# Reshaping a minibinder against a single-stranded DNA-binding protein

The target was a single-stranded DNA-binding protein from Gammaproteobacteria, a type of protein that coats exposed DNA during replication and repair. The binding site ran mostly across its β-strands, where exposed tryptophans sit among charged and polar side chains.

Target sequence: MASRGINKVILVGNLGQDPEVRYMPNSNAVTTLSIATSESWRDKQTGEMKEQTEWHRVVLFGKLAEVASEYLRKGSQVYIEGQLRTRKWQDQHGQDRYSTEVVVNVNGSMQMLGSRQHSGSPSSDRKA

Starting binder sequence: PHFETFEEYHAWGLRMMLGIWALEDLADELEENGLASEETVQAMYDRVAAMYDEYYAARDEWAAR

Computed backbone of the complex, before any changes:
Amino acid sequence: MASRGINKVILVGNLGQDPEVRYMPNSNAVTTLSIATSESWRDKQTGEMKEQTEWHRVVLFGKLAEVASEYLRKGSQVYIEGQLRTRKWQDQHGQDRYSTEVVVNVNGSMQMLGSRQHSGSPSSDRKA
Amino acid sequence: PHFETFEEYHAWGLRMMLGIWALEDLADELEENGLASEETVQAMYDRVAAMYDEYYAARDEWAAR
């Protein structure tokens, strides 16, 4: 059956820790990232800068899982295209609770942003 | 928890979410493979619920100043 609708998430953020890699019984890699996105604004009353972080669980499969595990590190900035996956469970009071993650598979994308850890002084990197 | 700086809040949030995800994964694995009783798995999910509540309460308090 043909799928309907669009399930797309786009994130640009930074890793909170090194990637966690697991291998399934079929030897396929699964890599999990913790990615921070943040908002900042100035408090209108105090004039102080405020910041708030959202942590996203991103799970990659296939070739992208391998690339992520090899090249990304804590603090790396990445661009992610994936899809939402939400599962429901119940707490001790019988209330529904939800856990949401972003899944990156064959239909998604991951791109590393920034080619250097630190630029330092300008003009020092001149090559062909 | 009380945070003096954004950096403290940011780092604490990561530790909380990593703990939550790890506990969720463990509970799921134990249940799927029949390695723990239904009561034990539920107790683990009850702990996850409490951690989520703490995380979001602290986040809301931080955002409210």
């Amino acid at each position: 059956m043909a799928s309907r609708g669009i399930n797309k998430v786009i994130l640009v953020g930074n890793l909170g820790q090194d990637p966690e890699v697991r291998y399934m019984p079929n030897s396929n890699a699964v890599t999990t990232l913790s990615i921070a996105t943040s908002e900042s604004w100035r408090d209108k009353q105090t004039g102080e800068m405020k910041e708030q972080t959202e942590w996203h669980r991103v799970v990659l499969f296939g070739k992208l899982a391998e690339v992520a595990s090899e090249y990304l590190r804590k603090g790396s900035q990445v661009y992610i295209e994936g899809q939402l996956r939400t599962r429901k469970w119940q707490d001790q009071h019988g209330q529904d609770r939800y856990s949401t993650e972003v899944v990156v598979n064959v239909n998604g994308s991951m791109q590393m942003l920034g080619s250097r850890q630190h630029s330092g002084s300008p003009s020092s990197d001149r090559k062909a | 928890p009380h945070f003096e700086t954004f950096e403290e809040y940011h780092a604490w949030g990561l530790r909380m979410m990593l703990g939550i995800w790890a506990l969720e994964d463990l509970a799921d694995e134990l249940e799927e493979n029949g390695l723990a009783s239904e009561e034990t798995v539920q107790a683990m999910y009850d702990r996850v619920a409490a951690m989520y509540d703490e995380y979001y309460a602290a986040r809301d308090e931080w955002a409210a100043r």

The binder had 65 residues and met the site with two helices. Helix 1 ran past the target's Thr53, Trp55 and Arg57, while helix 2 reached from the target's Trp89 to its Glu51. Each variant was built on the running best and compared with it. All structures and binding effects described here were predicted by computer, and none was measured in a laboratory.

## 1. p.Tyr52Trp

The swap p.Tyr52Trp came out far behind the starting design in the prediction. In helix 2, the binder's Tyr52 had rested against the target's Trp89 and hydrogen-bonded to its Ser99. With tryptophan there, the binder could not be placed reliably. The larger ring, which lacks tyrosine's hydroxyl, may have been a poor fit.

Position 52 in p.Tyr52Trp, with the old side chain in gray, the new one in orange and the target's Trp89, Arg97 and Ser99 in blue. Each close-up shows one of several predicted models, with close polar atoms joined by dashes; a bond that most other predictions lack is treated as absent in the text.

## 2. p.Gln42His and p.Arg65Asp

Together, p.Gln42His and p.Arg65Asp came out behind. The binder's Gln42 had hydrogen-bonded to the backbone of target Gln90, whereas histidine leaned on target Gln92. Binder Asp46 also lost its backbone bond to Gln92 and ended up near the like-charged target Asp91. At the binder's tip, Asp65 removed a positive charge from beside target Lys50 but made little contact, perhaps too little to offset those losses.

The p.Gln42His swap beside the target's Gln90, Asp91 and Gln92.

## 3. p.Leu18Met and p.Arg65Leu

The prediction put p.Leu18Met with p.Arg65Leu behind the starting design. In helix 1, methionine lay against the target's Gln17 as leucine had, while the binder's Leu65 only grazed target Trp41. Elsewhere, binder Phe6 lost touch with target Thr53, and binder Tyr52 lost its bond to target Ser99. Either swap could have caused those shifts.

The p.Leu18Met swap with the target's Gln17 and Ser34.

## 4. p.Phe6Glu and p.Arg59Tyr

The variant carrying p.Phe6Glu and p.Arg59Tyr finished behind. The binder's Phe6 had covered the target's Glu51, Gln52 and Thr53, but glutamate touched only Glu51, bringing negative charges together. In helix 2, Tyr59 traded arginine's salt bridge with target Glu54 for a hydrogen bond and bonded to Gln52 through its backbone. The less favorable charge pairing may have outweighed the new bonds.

┄┄┄┄┄┄

### What you need to do
Report the number of lines in the records above that contain "design", with no other text.

### Answer for the task
2